Roman Kostenko, secrétaire de la commission de la Verkhovna Rada sur la sécurité nationale, la défense et le renseignement, a souligné la nécessité d'accroître les effectifs mobilisés en cas de prolongation de leur période de formation. Dans une interview, il a expliqué que, pour garantir une meilleure formation des recrues, il était indispensable de déployer davantage de personnel en soutien au front.
Selon Kostenko, l'instauration de cycles d'entraînement plus longs pour les troupes mobilisées pourrait entraîner une pénurie temporaire de renforts sur le front. « Les unités se retrouveront sans renforts. Il faudra donc davantage de personnel pour les reconstituer », a-t-il souligné.
Cette situation exige d'élargir la base de mobilisation afin de garantir simultanément un entraînement de haute qualité et de ne pas affaiblir la capacité de combat des unités en première ligne.
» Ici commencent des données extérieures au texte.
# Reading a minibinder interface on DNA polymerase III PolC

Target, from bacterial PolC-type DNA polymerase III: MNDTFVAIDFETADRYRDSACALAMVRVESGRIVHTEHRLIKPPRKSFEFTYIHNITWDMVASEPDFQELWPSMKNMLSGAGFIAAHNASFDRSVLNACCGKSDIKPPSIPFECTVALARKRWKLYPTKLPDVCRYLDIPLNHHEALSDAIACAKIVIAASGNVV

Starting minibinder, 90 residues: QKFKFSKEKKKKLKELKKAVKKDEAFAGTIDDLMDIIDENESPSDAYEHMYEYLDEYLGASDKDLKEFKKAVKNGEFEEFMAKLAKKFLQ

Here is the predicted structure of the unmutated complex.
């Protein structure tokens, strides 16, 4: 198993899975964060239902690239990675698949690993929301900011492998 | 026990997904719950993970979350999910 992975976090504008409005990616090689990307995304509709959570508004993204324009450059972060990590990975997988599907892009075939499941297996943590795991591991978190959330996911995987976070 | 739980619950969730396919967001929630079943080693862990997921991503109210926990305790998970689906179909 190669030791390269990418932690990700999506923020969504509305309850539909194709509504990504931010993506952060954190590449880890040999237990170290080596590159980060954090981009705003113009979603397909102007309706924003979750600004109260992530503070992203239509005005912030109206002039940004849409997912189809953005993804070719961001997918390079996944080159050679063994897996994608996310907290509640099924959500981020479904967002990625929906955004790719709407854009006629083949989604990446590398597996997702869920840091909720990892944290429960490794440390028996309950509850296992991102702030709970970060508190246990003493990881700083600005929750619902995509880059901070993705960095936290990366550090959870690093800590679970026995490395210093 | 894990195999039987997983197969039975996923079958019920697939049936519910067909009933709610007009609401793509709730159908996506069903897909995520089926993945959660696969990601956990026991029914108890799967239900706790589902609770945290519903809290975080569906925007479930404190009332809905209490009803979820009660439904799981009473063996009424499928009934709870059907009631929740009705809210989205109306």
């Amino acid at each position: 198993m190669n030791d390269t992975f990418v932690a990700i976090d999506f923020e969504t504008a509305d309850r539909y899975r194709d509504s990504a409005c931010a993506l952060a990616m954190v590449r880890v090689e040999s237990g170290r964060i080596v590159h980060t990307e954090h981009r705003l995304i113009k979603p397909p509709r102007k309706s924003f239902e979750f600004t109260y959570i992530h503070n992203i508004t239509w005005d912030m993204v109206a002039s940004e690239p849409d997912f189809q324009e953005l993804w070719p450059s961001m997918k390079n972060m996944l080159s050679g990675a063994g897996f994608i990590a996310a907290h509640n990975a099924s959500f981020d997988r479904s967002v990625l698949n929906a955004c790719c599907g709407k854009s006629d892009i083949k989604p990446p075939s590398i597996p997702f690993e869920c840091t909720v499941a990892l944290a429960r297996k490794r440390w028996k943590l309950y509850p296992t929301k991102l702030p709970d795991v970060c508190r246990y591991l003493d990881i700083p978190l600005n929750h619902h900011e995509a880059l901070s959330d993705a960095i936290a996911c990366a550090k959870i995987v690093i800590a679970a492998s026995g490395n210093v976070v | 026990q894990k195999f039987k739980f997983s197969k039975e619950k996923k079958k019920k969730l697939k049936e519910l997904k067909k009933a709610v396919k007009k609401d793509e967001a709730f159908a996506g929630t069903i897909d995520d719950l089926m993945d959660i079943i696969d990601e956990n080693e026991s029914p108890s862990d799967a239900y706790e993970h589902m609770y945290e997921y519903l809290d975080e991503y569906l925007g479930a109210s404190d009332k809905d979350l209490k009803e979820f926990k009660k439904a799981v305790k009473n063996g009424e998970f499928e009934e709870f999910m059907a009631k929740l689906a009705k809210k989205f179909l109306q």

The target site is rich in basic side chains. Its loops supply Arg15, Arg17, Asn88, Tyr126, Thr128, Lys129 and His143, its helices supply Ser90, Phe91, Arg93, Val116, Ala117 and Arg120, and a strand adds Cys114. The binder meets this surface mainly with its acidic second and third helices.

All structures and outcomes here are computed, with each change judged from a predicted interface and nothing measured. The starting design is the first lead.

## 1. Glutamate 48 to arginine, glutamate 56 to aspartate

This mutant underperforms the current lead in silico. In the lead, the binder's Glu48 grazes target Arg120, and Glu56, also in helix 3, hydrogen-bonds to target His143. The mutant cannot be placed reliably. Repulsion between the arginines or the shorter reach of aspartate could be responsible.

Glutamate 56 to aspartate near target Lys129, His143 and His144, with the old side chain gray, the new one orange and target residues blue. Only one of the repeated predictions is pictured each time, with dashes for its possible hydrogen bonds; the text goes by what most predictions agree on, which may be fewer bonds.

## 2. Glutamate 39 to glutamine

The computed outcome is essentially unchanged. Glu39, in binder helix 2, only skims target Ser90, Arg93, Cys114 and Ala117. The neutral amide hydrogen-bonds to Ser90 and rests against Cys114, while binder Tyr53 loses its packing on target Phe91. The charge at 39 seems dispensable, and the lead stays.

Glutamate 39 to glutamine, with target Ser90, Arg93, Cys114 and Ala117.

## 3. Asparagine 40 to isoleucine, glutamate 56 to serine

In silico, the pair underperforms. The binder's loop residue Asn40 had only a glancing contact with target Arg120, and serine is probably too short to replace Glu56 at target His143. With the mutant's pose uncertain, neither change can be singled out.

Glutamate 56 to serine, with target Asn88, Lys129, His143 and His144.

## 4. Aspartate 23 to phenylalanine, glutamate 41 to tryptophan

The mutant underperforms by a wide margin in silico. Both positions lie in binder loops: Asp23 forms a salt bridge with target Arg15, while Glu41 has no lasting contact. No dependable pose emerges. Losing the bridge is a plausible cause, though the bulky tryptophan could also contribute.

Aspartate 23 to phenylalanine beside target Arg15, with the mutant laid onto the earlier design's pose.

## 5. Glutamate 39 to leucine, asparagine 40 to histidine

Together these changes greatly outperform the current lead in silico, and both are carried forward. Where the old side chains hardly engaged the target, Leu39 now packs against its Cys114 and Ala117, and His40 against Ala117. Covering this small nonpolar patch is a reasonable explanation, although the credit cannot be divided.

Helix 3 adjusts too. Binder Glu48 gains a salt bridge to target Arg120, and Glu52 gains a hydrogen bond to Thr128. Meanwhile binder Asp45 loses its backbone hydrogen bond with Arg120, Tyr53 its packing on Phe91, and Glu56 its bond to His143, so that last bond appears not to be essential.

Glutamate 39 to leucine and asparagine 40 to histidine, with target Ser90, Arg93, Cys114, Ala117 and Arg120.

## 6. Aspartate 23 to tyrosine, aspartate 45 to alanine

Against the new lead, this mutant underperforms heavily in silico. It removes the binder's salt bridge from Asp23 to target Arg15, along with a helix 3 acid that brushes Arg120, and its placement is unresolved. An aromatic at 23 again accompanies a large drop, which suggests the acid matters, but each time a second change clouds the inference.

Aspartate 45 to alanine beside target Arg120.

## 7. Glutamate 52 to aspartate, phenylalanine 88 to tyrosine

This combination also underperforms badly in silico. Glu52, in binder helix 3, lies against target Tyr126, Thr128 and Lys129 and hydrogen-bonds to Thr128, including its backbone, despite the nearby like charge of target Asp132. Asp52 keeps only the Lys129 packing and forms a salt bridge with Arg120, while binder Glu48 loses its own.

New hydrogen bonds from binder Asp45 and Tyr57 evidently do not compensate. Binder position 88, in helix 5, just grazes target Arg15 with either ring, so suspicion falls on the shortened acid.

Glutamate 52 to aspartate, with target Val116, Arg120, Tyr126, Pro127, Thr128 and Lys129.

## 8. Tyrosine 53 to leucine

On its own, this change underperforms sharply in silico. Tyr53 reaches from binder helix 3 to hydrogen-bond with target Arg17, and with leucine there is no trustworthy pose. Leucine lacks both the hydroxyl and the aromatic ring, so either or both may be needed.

Bien que certains hommes plus âgés puissent présenter une meilleure forme physique et une meilleure réussite scolaire que les hommes plus jeunes, Kostenko estime que les jeunes conscrits, en particulier ceux de moins de 30 ans, ont un avantage dans l'apprentissage des technologies militaires modernes.
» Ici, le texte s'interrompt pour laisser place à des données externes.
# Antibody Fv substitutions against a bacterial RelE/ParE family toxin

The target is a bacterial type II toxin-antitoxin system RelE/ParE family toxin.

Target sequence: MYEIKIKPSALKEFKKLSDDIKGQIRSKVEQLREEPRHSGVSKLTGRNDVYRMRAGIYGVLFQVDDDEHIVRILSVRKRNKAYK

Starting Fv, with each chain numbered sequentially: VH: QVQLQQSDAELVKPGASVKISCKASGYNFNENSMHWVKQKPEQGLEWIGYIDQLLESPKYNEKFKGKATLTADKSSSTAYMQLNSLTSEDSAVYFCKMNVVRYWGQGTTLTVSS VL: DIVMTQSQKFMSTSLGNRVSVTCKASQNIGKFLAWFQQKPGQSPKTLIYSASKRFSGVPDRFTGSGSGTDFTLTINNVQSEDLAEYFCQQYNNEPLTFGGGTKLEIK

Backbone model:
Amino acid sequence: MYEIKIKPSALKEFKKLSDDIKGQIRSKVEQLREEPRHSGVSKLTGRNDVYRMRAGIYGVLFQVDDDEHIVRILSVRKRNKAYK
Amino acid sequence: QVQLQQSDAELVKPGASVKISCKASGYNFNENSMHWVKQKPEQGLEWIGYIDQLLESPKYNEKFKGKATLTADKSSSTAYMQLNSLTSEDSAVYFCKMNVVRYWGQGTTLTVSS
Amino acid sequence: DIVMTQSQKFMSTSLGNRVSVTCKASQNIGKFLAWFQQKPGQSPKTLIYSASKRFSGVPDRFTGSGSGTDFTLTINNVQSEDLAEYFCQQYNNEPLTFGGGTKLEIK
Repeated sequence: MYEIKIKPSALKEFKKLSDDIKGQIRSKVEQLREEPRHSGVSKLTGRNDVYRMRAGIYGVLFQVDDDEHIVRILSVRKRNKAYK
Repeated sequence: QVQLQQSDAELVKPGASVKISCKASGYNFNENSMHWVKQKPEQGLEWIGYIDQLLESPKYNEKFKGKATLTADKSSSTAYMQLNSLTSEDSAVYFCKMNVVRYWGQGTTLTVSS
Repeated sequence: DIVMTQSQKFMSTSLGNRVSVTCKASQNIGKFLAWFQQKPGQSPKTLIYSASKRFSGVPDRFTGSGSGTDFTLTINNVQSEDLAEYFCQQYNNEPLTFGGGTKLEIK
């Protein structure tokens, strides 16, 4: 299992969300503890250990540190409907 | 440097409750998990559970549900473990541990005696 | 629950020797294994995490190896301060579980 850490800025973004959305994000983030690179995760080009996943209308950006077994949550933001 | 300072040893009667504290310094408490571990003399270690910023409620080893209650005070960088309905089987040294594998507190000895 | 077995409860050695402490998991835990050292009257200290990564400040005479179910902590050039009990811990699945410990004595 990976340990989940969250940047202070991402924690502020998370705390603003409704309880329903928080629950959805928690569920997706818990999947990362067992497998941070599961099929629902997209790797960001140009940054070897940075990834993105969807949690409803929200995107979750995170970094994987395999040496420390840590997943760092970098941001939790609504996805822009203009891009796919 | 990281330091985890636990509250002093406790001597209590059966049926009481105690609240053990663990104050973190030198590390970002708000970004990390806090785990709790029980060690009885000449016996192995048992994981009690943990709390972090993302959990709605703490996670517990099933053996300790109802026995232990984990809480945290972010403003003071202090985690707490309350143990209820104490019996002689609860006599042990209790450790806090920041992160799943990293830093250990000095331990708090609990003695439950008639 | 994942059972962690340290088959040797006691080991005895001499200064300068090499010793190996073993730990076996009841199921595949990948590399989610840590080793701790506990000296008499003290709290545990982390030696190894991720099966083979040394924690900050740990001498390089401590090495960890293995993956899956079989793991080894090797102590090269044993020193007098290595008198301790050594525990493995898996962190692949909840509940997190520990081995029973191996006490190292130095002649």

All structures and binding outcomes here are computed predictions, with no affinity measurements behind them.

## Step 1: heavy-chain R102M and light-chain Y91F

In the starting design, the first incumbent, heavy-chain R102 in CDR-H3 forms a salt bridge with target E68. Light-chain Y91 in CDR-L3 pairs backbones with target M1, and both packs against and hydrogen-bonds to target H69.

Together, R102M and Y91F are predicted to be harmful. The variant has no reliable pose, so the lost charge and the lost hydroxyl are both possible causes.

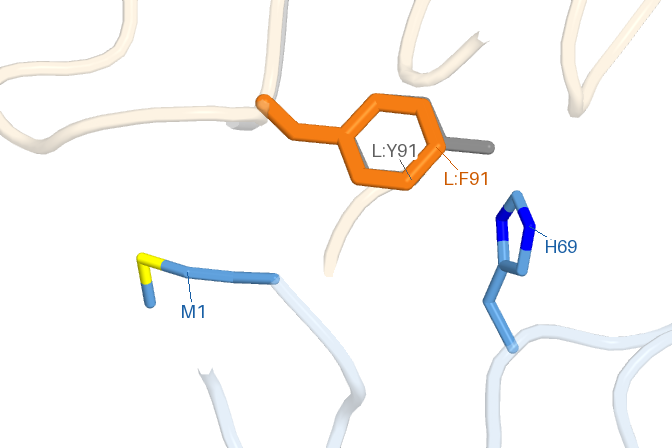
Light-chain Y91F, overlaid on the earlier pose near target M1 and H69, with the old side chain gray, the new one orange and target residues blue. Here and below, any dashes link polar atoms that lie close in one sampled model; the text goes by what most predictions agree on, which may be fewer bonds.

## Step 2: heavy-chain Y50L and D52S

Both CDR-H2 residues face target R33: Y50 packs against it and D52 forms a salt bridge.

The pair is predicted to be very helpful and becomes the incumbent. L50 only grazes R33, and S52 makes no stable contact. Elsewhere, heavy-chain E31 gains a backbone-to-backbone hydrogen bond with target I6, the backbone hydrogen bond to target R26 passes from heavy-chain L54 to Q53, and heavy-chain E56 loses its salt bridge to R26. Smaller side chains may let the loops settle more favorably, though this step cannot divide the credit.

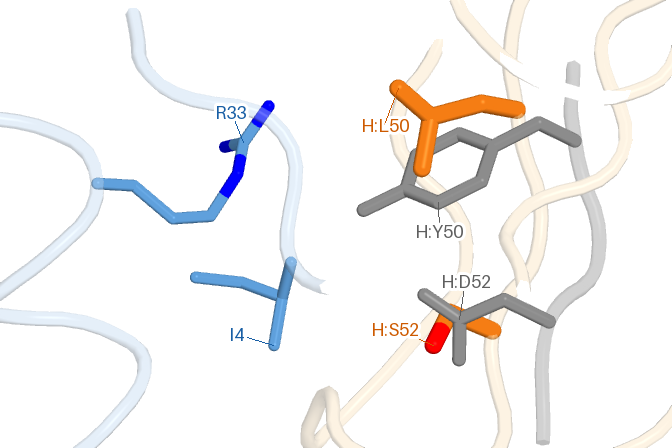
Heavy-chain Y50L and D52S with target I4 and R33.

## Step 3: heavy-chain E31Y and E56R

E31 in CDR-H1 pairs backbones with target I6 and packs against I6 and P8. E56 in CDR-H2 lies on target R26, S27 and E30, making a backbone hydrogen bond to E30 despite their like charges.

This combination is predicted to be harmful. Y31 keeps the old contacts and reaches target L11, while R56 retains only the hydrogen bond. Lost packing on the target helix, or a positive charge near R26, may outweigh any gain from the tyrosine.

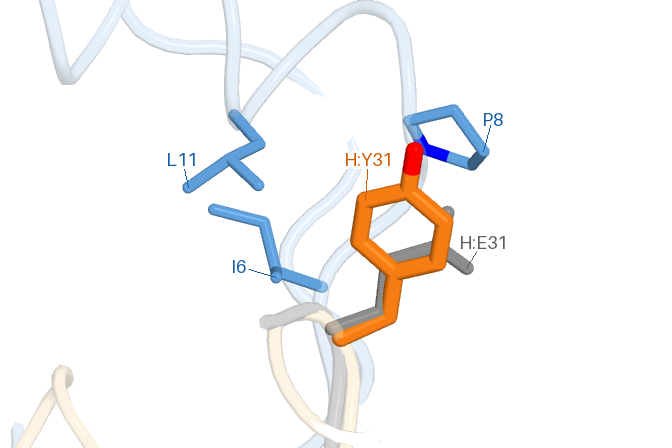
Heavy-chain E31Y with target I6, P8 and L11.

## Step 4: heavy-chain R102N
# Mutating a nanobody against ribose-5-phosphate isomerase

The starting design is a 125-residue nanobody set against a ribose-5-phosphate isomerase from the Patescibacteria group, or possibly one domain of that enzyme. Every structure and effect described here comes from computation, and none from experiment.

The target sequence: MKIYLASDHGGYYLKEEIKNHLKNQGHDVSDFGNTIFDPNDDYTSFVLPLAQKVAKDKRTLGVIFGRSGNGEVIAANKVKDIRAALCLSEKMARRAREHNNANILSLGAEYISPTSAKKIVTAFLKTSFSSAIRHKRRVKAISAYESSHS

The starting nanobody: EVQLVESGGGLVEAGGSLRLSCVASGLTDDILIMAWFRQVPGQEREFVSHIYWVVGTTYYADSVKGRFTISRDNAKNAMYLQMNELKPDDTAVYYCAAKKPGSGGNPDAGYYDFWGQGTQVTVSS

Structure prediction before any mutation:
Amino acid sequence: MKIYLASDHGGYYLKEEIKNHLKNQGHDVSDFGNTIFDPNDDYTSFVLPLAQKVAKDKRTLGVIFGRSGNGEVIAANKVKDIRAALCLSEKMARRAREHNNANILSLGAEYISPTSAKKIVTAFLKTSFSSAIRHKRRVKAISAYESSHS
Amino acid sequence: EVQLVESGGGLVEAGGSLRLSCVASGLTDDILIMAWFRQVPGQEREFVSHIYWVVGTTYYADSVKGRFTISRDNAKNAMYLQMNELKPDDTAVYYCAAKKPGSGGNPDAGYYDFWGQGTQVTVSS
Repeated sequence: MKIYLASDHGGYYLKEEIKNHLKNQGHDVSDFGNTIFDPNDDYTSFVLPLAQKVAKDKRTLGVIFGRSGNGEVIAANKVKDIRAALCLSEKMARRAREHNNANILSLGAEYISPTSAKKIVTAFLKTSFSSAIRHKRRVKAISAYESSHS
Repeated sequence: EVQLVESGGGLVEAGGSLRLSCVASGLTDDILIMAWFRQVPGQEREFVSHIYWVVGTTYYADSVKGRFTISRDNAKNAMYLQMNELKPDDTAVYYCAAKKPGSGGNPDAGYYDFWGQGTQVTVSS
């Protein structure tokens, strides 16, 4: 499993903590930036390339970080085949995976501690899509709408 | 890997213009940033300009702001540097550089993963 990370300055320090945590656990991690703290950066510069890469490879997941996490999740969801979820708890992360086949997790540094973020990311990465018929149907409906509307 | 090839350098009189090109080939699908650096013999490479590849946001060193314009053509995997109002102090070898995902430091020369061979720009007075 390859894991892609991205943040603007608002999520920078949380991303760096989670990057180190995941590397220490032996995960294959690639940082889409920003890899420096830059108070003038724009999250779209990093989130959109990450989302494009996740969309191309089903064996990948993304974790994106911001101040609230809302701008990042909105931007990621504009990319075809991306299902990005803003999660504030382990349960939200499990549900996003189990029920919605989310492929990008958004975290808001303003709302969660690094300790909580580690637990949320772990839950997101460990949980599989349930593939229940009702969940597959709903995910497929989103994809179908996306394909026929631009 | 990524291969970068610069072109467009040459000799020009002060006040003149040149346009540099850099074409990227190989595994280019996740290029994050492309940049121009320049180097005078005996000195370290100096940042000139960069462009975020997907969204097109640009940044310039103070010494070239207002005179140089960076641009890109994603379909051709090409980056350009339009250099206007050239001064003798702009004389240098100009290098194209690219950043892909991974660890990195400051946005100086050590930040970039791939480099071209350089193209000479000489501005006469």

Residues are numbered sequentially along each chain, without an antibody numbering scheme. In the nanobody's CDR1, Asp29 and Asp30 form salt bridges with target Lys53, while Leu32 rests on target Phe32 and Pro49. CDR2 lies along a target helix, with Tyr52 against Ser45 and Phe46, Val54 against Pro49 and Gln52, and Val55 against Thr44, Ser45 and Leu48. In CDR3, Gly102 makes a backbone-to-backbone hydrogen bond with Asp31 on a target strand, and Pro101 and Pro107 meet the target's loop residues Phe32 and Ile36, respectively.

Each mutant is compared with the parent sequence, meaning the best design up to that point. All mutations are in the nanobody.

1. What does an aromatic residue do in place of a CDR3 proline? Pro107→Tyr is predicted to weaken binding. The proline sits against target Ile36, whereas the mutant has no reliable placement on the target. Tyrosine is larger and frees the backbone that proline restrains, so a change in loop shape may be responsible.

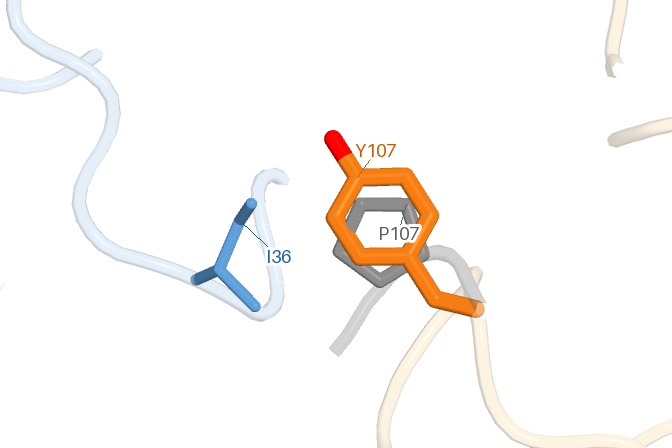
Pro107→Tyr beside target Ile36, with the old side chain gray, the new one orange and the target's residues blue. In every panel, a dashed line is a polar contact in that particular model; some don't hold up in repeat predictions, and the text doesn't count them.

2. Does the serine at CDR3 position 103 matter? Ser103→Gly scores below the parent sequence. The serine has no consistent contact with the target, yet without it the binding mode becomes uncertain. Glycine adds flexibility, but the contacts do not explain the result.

« Le champ de bataille moderne exige une pensée moderne, et les nouveaux moyens de destruction et les nouvelles armes nécessitent des personnes mieux adaptées à ces conditions. À mon avis, c'est le rôle de la jeunesse », a fait remarquer le militaire.
Kostenko a également exprimé l'avis que les recrues ne reçoivent actuellement que les compétences de base nécessaires à la survie et à la participation aux combats : « On prend une mitrailleuse, on creuse une tranchée et on tire sur l'ennemi. » Il estime que les programmes de formation devraient s'adapter aux différentes spécialisations – pilotes, ingénieurs, fantassins ou parachutistes – car chacune de ces professions a ses propres exigences.
« Par exemple, on ne peut même pas former un pilote en six mois, alors qu’un fantassin peut être formé en quelques mois », a souligné Kostenko.